А я для себя прокомментировала: не поверил Василий Иванович в одаренность сына — пришлось заплатить за это смертью.
— Зачем ты только появился в моей жизни? — возобновил свою беседу с покойным Антон. — Знать, что у тебя отец такое чмо, хуже всякой каторги. Я прекрасно помню тот день, когда мать решила поговорить с моим учителем литературы и пришла в школу. Она узнала тебя сразу, и ради моего будущего ей пришлось открыть то, о чем кроме нее никто не знал, — что я твой сын, а ты — мой отец. Я стоял тогда на лестничной клетке — просто хотел узнать, какие аргументы ты будешь приводить, чтобы объяснить матери тройки, которые ты мне ставил. Ее заявление повергло меня в шок. Но вспомни, что ты ответил ей: «Эта посредственность не может быть моим сыном». Как будто ты плодил исключительно гениев! Как мать ни унижалась, ни умоляла тебя о снисхождении — все без толку. Думаю, то, что она легла в постель с таким моральным уродом, как ты, было главной ошибкой в ее жизни. Конечно, втайне я надеялся, что после сообщения матери ты посмотришь на меня другими глазами, но я ошибся! Все стало еще хуже. Казалось, ты ненавидел меня за одно только мое существование. Хотя в чем я виноват? В тот день, когда ты поставил мне тройку в аттестат, твоя судьба была предопределена. Я шел на золотую медаль и получил бы ее, если бы не ты. Это была моя единственная возможность доказать всем, и себе в том числе, что я чего-то стою. Кроме того, золотая медаль значительно упростила бы поступление в литературный институт, и в отношении тебя все закончилось бы не так трагично.

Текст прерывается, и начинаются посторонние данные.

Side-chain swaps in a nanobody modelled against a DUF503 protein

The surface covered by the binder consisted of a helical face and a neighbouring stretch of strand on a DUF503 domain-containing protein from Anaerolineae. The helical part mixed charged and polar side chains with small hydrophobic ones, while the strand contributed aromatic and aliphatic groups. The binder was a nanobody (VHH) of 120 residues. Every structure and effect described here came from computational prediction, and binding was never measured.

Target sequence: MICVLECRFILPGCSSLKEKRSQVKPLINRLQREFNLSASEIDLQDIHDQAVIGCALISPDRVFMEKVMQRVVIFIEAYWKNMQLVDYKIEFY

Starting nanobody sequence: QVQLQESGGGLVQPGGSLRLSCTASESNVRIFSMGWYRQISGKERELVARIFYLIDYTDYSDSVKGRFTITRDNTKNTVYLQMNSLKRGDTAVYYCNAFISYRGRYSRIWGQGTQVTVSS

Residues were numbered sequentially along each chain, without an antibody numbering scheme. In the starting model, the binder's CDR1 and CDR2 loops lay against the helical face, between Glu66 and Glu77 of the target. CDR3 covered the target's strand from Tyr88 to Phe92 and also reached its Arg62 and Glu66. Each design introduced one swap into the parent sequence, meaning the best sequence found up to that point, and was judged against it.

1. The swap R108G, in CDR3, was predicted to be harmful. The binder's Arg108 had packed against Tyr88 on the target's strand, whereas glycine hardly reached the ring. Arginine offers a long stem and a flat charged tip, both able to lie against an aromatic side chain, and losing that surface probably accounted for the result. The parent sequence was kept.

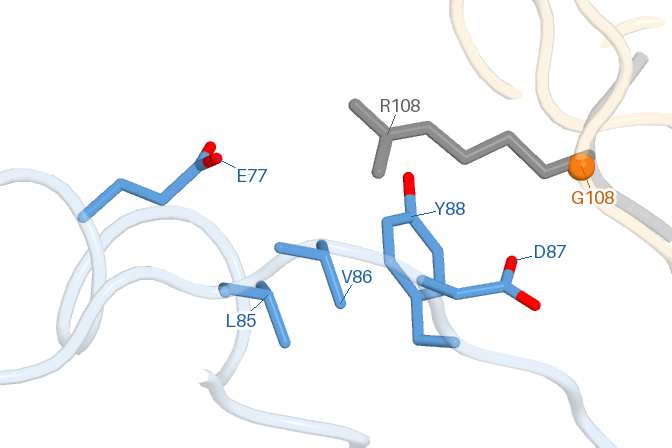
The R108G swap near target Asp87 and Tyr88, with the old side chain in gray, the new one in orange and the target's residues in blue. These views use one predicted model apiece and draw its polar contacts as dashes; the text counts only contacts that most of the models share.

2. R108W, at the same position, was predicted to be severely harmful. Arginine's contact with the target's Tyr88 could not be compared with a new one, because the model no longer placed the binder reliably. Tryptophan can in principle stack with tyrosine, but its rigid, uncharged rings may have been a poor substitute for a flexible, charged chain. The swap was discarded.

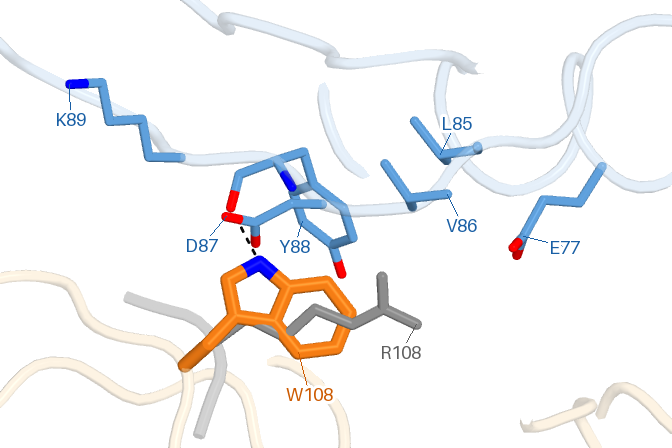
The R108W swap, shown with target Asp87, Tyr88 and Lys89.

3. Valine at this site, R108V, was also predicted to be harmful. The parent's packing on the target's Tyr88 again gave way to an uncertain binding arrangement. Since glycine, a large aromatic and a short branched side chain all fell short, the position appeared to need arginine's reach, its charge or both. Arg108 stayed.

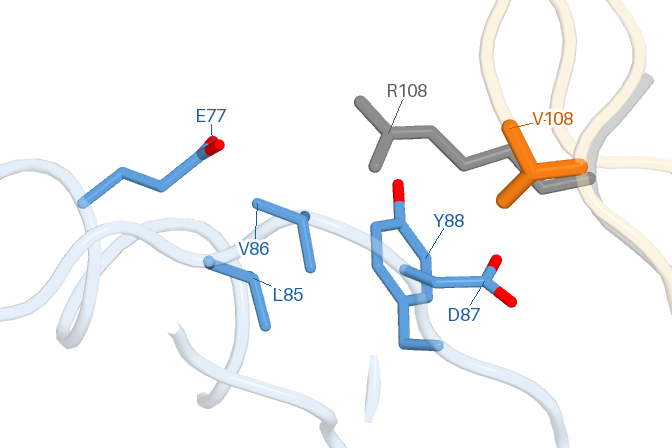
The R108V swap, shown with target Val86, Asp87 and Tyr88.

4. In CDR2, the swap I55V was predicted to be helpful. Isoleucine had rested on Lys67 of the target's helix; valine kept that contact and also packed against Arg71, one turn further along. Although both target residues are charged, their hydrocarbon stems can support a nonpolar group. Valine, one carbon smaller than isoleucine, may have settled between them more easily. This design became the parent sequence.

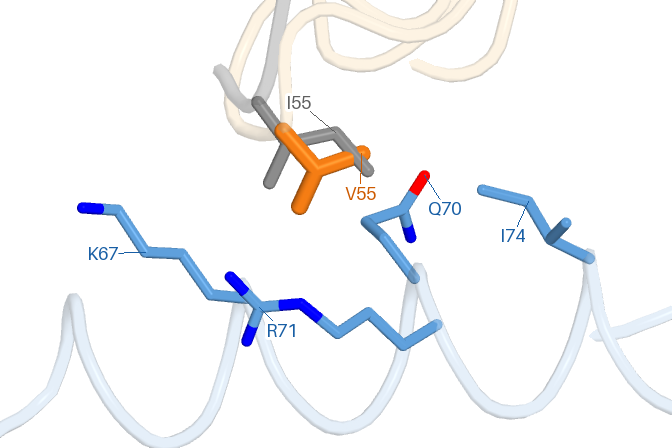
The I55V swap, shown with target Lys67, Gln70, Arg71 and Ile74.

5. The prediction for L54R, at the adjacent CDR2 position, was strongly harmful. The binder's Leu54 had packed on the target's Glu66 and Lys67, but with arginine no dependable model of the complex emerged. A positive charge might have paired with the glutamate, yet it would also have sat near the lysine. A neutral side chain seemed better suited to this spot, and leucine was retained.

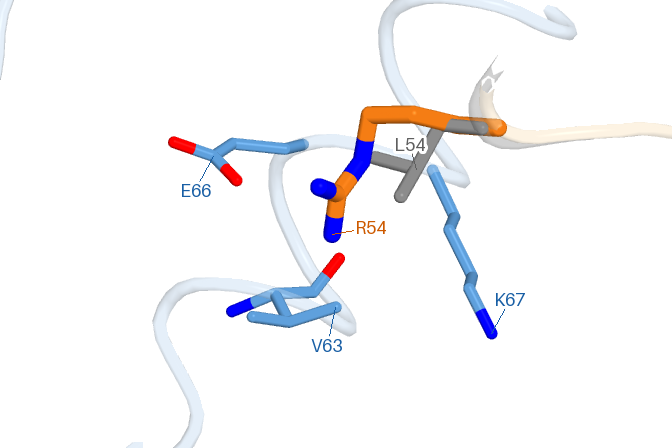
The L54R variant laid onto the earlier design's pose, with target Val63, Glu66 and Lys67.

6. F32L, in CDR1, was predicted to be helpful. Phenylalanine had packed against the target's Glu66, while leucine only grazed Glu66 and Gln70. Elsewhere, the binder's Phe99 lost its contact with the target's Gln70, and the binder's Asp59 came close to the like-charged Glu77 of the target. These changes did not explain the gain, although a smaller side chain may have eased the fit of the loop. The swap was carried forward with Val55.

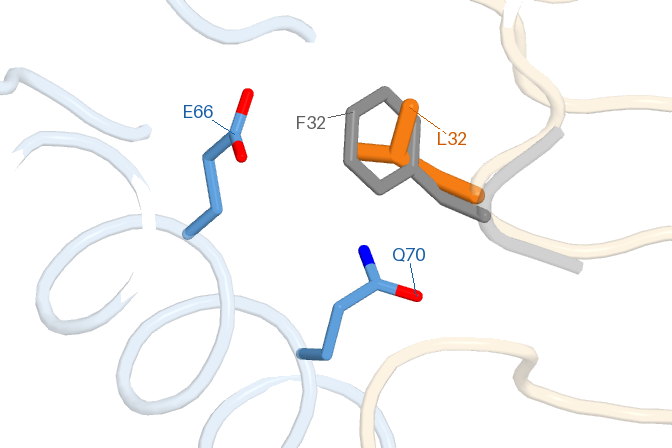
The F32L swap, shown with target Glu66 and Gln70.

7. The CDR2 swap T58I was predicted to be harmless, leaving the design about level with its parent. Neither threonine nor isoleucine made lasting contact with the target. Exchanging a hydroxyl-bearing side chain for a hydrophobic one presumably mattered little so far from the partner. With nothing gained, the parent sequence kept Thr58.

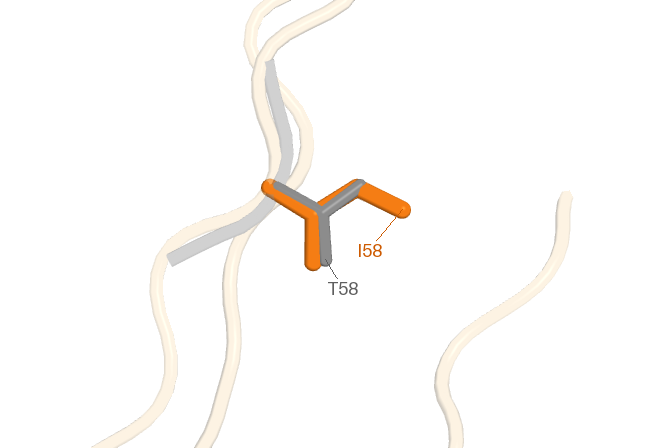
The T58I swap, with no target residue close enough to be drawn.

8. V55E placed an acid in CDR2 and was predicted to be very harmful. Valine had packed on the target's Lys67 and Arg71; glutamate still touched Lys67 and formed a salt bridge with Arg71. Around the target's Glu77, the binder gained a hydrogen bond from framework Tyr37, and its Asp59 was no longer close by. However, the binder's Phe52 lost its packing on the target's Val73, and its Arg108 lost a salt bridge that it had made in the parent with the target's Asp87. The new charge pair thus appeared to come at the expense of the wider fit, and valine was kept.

Последние слова Антона можно было принять почти за раскаяние, если бы не насмешливый тон. А следующая фраза оказалась полной неожиданностью.
— Кстати, знаешь, кто явился моим соучастником? Твоя дочь.
Слова Антона повергли меня в замешательство. Не может быть!
— Это она рассказала мне, что ты ездил за грибами к сестре, — рассказывал он, как бы поясняя свое волнение. — Помню твое вытянутое лицо в тот день, когда ты вернулся из деревни. Ты не ожидал меня увидеть. Я тогда попросил почитать книгу Достоевского «Преступление и наказание» — это был одновременно и предлог, чтобы прийти, и намек. Но ты, считавший себя таким умным, не понял намека! А я, стянув для образца один гриб, смеялся над тобой! Книгу я вернул тебе аж через полгода, лишний раз дав повод подумать, какой я тупой и медлительный. Но ты опять ошибся! Я просто ждал, когда не будет дома твоей жены, и, зная, что сушеные грибы висят у тебя на окне, мне ничего не стоило подменить их. Имея столько врагов, папа, нужно было питаться исключительно макаронами.